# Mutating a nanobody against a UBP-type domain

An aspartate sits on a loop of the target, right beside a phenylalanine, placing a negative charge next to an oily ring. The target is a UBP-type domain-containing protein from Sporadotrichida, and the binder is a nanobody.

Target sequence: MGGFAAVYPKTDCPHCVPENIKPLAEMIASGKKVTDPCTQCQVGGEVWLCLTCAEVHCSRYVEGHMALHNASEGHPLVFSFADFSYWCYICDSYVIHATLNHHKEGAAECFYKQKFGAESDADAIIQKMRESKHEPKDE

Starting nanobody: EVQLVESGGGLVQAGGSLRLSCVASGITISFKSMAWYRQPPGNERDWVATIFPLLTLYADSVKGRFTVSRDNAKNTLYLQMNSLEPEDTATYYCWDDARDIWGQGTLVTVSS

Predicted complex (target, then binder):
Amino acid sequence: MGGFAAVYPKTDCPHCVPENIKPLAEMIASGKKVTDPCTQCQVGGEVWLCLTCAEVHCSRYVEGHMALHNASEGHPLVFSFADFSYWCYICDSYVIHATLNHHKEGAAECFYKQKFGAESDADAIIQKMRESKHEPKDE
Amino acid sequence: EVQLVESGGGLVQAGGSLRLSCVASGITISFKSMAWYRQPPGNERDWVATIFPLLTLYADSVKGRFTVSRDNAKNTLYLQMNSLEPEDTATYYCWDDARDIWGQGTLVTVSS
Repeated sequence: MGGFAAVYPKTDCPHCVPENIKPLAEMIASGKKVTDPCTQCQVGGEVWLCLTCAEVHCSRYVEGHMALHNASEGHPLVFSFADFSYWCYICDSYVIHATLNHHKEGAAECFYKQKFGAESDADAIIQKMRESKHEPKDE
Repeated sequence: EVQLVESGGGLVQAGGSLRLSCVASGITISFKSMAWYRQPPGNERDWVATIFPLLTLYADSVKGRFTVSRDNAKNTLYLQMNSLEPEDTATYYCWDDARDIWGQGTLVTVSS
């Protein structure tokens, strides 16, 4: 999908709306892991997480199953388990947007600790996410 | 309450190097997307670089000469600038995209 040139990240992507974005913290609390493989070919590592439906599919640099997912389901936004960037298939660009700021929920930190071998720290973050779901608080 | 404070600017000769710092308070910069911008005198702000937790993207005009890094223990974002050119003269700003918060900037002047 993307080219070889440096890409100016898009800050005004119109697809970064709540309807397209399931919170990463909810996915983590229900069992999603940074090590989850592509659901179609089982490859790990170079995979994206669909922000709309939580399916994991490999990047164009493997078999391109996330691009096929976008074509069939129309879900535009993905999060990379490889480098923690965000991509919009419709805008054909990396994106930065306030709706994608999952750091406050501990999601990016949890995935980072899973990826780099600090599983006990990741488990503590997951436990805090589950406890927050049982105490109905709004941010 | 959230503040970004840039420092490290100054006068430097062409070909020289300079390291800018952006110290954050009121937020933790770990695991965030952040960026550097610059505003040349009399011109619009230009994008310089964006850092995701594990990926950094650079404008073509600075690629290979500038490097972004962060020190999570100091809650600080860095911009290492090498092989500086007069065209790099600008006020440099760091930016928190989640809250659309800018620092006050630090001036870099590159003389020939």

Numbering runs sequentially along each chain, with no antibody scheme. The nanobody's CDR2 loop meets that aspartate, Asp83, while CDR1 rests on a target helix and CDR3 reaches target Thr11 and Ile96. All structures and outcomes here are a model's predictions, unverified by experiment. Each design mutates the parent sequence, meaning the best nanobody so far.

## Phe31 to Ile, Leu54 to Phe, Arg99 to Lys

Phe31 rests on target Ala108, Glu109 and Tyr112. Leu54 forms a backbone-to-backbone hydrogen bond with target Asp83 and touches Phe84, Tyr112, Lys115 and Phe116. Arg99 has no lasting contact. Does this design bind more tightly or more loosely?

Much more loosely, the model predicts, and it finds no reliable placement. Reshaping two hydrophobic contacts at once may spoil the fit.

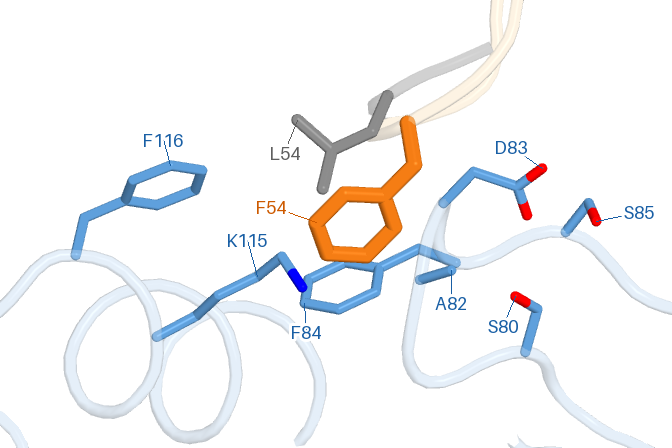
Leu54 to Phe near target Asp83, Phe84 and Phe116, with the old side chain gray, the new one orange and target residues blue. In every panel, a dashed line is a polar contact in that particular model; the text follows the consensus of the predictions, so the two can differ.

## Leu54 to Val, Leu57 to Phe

++++++

TASK STATEMENT: Which of the lines above carry the string "aspartate"? Pick them out and copy them.

EXERCISE RESULT:
An aspartate sits on a loop of the target, right beside a phenylalanine, placing a negative charge next to an oily ring. The target is a UBP-type domain-containing protein from Sporadotrichida, and the binder is a nanobody.
Numbering runs sequentially along each chain, with no antibody scheme. The nanobody's CDR2 loop meets that aspartate, Asp83, while CDR1 rests on a target helix and CDR3 reaches target Thr11 and Ile96. All structures and outcomes here are a model's predictions, unverified by experiment. Each design mutates the parent sequence, meaning the best nanobody so far.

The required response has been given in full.